At that moment my mother-keeper came in, took my tray, gave Penfield a dirty look, and left.
“Dreadful woman,” he said. “They all are. Except for Libby, of course. They despise me. I’m more than they are but I have no place as they have. They play all sorts of tricks on me, I have to beg for my meals. But when the Bennetts are here they’ll invite me to dine and then I’m served like I’m the king of England.”
I saw that he suffered from this, as from everything, in a state of expressive self-magnifying complaint.
“Well, I suppose I should go. How do you feel, by the way?”
“Lousy.”
He pulled up his jacket sleeve and showed me on the inside of his left arm a pale scar from the wrist to the elbow. “You’re not the only one, I want you to know. They treed me seven years ago when I came here one night — just like you.”
13
One morning on his bed at the foot a folded suit of dark green. He dressed in it and looked for the first time into the hallway outside the room where he had been since he was carried there on some door was a mirror and there he was thin pale-faced boy pale as a sheet, with a sparse stubble on the rim of the jaw, a head of uncombed hair looking too big for the body, and a hunch as if he were still flinching from the teeth, from the snarling face of the mountainous night.

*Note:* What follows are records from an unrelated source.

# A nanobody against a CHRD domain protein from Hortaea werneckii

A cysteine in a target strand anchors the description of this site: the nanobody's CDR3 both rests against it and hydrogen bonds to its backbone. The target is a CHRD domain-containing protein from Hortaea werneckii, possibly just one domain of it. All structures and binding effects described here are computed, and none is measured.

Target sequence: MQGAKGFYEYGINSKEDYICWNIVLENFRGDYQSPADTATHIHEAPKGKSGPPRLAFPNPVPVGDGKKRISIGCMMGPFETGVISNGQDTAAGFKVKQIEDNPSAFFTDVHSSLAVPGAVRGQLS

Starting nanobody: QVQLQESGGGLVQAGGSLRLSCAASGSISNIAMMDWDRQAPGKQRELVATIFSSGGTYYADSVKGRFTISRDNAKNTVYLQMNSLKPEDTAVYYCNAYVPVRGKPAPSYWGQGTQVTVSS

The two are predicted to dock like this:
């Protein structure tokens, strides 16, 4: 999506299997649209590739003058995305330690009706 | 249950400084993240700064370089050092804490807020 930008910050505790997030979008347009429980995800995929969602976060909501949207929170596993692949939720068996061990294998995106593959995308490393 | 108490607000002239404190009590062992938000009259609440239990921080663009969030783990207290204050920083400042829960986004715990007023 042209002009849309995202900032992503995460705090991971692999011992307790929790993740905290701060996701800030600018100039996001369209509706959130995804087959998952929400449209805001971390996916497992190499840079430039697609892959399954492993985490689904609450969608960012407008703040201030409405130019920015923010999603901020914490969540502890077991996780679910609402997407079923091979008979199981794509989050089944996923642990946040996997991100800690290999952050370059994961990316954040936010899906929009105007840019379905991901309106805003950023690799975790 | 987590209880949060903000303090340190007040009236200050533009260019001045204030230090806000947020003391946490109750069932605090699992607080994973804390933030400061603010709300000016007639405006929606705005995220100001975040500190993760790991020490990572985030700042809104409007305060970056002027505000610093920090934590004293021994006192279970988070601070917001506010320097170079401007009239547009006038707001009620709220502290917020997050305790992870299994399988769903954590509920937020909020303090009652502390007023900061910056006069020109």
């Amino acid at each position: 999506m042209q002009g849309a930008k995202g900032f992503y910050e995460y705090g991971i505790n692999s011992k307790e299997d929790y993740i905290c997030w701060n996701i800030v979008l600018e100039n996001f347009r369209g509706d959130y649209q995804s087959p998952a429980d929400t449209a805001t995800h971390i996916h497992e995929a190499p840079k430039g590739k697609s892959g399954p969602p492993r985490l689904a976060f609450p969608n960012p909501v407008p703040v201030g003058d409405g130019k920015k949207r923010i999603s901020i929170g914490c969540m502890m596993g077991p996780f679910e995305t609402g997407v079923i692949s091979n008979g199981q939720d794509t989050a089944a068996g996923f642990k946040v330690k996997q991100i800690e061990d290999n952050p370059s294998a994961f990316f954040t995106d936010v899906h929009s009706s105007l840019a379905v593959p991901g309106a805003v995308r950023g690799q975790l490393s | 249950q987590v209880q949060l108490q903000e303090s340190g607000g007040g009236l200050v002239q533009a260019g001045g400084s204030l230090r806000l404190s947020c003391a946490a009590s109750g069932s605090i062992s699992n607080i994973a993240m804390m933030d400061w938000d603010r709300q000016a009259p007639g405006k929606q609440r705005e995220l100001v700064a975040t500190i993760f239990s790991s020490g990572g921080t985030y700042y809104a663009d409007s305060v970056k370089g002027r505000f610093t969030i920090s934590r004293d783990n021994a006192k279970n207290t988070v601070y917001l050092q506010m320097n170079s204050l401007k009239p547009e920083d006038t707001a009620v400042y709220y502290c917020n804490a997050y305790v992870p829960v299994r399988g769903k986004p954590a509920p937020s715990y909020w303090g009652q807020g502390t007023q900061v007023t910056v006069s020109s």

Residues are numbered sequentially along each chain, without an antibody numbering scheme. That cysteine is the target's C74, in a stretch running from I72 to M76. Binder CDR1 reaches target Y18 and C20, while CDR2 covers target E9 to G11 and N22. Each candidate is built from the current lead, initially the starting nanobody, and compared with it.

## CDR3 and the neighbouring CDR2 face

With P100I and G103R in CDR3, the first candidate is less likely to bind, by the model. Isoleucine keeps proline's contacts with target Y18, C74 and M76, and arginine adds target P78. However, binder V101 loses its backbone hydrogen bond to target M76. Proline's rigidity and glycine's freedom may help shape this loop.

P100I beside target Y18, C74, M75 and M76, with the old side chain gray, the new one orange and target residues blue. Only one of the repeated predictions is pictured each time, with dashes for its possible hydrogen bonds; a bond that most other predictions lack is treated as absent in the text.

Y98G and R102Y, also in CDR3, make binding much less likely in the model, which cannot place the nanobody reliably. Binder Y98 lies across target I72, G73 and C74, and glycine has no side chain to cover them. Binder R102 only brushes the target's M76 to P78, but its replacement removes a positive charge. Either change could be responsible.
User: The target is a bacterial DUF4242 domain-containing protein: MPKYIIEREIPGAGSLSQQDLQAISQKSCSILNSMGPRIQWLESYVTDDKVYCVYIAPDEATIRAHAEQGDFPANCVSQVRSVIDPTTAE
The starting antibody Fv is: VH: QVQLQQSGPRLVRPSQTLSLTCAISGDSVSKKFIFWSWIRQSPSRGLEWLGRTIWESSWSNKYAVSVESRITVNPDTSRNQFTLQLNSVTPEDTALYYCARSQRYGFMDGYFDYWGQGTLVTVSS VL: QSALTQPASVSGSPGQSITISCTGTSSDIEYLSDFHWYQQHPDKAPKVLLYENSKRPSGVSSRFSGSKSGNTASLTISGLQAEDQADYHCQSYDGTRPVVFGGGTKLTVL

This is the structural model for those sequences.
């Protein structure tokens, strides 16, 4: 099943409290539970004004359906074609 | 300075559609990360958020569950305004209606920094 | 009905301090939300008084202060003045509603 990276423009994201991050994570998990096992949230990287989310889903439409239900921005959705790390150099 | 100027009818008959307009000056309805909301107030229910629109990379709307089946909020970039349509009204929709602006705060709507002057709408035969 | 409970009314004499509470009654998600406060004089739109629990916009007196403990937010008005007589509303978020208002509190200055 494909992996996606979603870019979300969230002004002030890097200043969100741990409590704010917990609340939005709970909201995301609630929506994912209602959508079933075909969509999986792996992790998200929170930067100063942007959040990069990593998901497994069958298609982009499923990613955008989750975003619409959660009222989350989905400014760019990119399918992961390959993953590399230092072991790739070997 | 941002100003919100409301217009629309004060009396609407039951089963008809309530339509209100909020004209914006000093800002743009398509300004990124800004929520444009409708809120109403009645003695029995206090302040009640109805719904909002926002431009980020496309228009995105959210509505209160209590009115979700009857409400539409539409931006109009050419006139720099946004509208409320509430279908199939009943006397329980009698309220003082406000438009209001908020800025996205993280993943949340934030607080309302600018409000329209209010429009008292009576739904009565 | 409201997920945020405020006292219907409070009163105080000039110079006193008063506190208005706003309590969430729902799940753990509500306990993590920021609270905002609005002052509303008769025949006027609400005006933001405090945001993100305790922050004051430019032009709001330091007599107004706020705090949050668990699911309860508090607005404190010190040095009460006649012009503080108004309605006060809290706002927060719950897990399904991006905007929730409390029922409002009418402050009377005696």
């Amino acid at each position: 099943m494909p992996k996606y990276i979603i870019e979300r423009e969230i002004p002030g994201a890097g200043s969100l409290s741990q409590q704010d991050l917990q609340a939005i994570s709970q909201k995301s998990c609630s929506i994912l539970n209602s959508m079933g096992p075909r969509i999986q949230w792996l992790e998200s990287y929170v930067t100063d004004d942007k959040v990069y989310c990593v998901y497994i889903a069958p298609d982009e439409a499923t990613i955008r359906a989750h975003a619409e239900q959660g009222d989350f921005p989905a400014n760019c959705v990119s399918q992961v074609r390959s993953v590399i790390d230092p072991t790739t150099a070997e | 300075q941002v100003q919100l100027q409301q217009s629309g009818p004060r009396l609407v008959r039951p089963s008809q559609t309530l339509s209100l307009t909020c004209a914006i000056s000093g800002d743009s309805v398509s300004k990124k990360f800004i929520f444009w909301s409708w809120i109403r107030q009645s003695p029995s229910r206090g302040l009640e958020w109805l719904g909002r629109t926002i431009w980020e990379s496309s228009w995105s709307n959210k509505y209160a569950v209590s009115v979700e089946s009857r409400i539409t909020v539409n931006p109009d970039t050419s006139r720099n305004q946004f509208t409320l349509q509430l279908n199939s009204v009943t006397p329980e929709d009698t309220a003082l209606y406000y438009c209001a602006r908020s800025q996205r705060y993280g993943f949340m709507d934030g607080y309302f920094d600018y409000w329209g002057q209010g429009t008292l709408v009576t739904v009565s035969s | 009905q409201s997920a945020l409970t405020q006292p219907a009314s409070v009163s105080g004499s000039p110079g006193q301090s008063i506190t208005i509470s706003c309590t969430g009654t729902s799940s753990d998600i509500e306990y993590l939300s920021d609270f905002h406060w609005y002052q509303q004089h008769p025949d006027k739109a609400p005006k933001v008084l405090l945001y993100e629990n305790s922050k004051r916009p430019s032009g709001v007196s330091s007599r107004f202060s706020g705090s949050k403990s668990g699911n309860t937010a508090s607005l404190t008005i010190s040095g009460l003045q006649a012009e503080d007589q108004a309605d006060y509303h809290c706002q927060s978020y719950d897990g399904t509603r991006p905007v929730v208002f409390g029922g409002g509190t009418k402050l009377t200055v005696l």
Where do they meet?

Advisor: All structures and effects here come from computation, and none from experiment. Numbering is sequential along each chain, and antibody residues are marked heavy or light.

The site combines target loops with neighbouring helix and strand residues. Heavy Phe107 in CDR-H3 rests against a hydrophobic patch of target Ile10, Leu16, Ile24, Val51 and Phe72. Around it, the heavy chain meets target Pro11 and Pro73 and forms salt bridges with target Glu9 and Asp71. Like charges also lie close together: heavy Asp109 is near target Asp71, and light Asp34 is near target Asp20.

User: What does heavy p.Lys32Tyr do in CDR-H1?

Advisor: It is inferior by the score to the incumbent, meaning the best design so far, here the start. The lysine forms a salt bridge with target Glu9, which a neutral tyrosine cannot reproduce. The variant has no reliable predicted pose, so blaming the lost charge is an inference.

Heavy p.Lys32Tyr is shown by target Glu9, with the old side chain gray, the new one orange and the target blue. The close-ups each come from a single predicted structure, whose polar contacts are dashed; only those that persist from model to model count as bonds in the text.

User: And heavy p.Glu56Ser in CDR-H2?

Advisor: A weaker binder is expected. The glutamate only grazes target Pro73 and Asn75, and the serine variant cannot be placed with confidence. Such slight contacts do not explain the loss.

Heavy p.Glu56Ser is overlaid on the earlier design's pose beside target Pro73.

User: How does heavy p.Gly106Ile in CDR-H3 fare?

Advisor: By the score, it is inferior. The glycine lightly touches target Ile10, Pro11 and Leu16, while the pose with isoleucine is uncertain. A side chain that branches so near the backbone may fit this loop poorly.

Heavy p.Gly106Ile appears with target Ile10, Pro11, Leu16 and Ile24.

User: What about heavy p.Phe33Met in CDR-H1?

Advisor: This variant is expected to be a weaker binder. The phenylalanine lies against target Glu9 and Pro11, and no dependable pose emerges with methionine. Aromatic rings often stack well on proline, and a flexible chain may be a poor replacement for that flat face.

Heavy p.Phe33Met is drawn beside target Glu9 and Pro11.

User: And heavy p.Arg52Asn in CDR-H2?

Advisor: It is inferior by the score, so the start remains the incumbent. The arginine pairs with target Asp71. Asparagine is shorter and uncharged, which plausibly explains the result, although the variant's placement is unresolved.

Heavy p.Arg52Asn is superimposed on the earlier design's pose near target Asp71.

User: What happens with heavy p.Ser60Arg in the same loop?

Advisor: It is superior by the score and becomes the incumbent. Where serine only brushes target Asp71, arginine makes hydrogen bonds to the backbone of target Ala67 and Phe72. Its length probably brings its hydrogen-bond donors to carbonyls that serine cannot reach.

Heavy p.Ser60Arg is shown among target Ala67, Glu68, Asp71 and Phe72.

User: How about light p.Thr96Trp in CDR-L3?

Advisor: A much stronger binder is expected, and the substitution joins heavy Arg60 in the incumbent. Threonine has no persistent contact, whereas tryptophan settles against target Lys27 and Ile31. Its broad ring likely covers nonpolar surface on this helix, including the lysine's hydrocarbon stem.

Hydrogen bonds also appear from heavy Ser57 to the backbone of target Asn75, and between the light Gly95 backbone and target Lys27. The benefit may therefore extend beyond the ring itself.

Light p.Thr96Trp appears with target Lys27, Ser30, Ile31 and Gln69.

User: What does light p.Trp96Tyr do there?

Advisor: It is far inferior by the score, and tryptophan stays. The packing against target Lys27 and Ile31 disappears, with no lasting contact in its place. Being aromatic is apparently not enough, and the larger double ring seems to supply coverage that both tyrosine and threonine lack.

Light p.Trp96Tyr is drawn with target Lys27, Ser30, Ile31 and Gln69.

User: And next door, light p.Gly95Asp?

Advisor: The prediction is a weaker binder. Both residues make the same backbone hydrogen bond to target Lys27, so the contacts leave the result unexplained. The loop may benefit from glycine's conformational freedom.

Something has leaked out through the stitches and some of the serious intention of the world has leaked in: like the sense of high stakes, the desolate chance of real destiny.
There was a distant railroad track with telephone poles regularly spaced down the side of my neck over the clavicle across the breastbone. There was another spur line on either arm and the right leg.
I had no feeling in the fourth finger of my right hand.
Thus I found myself on a brilliant morning raking leaves in the shadow of the great sprawling lodge house of the auto magnate F. W. Bennett. I was not to consider myself employed, however. My Loon Lake parents would as frankly have sent me on my way but they did nothing without the approval of their employer, who was still to return.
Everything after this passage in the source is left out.